「特點麼?」
對蠱師來說,這項技藝的特點是明顯區別於普通醫毒的,不是醫治專用,就連那毒,不是植物毒,不是礦物毒,不是普通的生物毒,而是彷彿蘊含了一定玄學的「蟲定勝天」的蠱蟲的毒素,高階感彷彿一下子就因為這樣的曲折而出來了,但,這份高階感卻並不是適用於救人的。
以毒攻毒,只是一種手段,還不是必成的手段,紀墨只是無奈之下選擇如此利用蠱毒,認真說起來,蠱師這項技藝的最終目的就是為了害人。

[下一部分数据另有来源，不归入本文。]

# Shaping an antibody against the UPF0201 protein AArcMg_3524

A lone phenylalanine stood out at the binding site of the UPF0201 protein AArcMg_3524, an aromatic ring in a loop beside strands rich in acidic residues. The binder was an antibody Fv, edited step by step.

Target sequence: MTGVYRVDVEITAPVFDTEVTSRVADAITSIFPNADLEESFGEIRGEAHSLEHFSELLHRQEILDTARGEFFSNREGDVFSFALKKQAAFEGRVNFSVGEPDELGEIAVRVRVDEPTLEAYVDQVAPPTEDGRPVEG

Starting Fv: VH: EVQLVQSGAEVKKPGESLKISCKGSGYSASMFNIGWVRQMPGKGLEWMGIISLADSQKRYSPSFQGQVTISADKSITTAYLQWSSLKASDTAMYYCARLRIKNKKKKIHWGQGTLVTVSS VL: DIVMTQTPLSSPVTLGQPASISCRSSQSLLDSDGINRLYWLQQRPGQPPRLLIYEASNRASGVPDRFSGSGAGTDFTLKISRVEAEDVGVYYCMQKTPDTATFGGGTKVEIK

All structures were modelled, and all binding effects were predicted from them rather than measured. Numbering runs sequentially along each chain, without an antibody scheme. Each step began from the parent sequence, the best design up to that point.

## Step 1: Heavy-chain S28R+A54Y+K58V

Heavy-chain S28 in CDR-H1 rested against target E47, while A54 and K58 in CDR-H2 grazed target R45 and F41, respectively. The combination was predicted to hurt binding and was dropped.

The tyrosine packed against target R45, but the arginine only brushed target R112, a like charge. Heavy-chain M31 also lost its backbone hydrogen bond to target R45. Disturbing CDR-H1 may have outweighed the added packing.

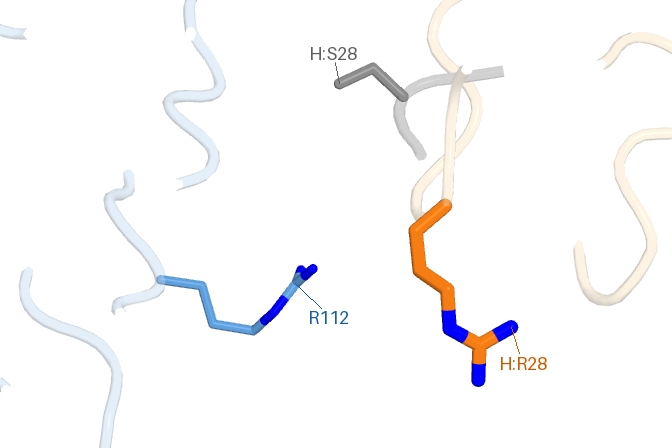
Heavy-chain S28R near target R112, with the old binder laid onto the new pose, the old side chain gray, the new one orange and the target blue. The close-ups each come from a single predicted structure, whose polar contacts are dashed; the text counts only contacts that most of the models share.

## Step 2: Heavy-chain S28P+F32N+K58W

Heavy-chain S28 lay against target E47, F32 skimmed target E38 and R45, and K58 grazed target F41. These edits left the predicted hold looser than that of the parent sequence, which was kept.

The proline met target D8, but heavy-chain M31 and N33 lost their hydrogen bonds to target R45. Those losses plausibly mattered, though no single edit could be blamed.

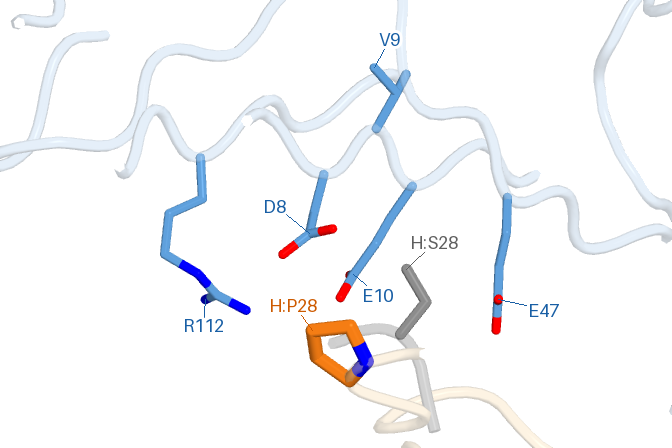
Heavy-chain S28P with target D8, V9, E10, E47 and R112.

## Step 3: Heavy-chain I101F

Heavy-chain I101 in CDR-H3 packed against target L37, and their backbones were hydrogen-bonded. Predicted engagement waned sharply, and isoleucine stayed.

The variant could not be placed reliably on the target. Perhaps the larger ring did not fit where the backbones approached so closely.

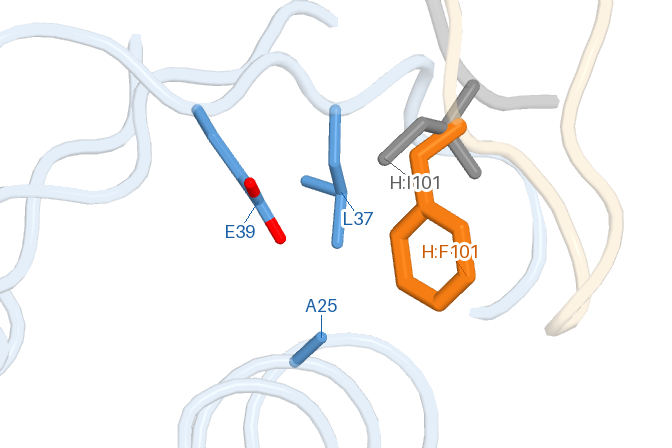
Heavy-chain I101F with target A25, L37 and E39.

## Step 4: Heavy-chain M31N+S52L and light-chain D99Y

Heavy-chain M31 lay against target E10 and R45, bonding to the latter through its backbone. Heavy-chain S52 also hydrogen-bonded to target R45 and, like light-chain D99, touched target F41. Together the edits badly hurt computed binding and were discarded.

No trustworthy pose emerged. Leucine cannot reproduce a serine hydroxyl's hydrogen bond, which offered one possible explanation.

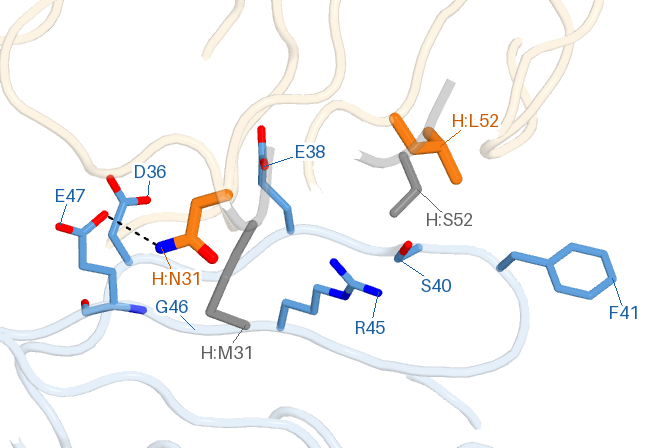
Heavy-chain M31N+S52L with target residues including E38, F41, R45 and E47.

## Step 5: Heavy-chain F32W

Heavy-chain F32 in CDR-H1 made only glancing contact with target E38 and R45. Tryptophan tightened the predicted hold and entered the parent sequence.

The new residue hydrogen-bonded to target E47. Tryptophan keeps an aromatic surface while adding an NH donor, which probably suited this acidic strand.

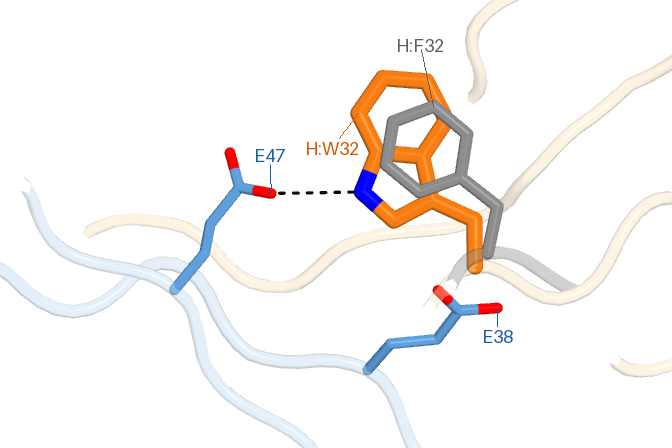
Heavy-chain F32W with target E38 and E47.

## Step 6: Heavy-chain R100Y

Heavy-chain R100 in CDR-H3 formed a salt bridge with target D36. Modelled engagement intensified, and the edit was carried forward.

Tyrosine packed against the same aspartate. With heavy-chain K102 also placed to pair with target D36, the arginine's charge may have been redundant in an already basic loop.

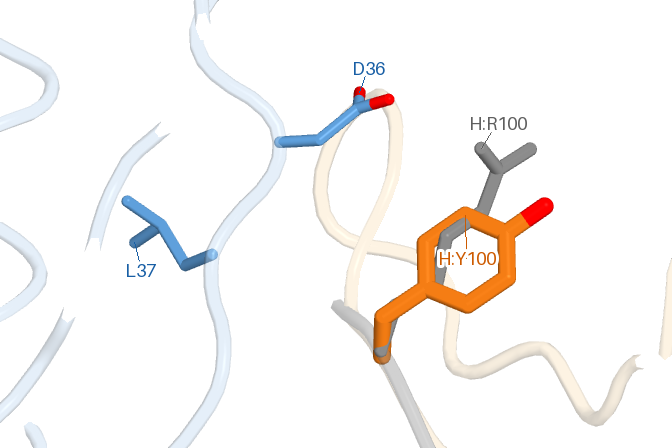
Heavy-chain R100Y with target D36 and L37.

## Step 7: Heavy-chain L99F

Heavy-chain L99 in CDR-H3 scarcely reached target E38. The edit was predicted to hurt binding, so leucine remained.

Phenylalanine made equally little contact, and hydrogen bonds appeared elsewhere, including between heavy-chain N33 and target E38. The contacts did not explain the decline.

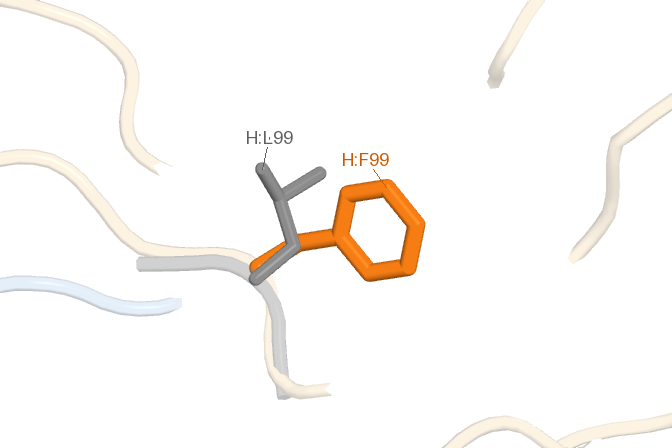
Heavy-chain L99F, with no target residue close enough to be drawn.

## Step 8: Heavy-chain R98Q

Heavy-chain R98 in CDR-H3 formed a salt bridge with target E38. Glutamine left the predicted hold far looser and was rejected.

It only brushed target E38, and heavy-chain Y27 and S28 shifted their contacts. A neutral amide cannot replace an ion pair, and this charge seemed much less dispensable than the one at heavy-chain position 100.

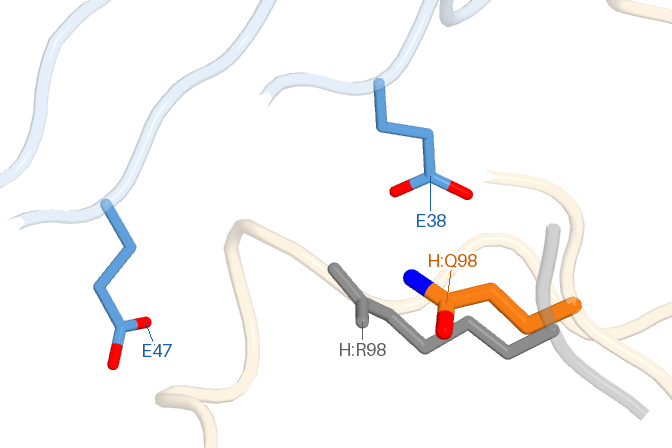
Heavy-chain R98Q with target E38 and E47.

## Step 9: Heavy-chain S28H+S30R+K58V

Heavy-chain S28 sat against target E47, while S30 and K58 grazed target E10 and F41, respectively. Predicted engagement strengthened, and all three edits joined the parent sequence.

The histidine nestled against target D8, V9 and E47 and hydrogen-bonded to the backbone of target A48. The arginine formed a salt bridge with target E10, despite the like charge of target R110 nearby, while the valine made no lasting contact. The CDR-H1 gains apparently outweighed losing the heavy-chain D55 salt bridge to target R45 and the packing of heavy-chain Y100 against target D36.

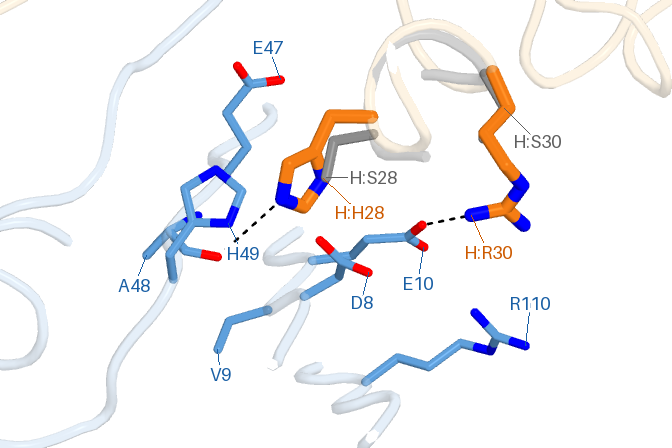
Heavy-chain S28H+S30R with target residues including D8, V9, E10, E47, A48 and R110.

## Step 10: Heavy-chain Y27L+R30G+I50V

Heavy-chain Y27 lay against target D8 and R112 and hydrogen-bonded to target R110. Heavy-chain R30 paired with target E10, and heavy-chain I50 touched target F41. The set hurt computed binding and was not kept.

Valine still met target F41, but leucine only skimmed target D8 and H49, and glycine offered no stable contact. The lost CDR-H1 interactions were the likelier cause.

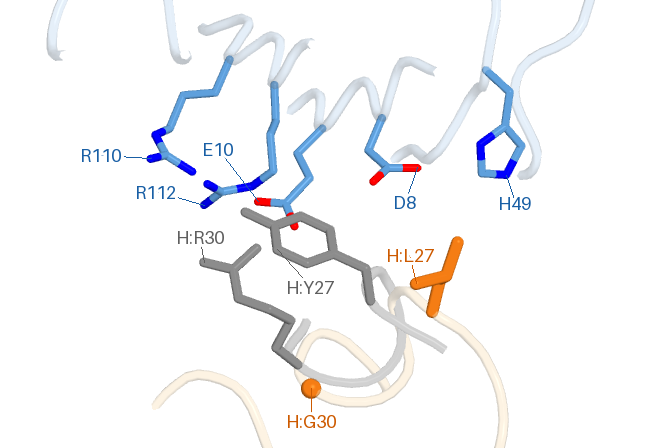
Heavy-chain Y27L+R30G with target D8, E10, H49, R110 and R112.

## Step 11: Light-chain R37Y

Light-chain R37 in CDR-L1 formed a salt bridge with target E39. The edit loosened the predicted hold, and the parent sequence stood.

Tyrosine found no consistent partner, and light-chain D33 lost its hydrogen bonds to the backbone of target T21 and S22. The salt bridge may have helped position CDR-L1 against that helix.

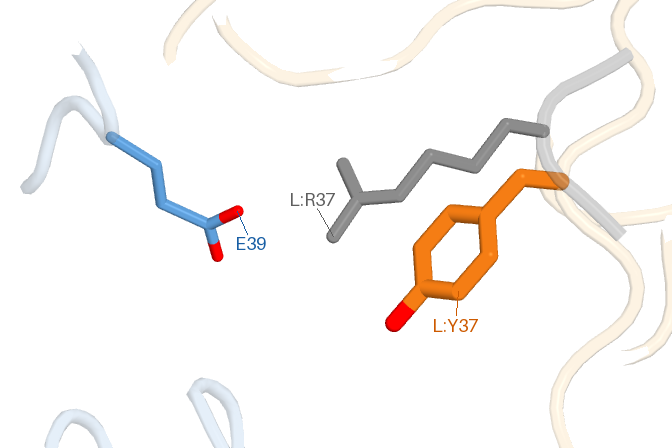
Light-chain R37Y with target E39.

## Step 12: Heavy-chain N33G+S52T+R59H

跟道德無關,甚至跟善惡也無關,如果一開始是為了保護自身而使用蠱毒當做武器,那麼,發展到現在,已經是一種肆意張揚的籌碼了。
沒到衰亡之時,卻已經能夠看到那必然的落幕會是怎樣的寂寥。
適用範圍太窄了,即便是黑衣女子所製出的控制類蠱蟲,除了害人的時候打打輔助,還能做什麼呢?□□標配?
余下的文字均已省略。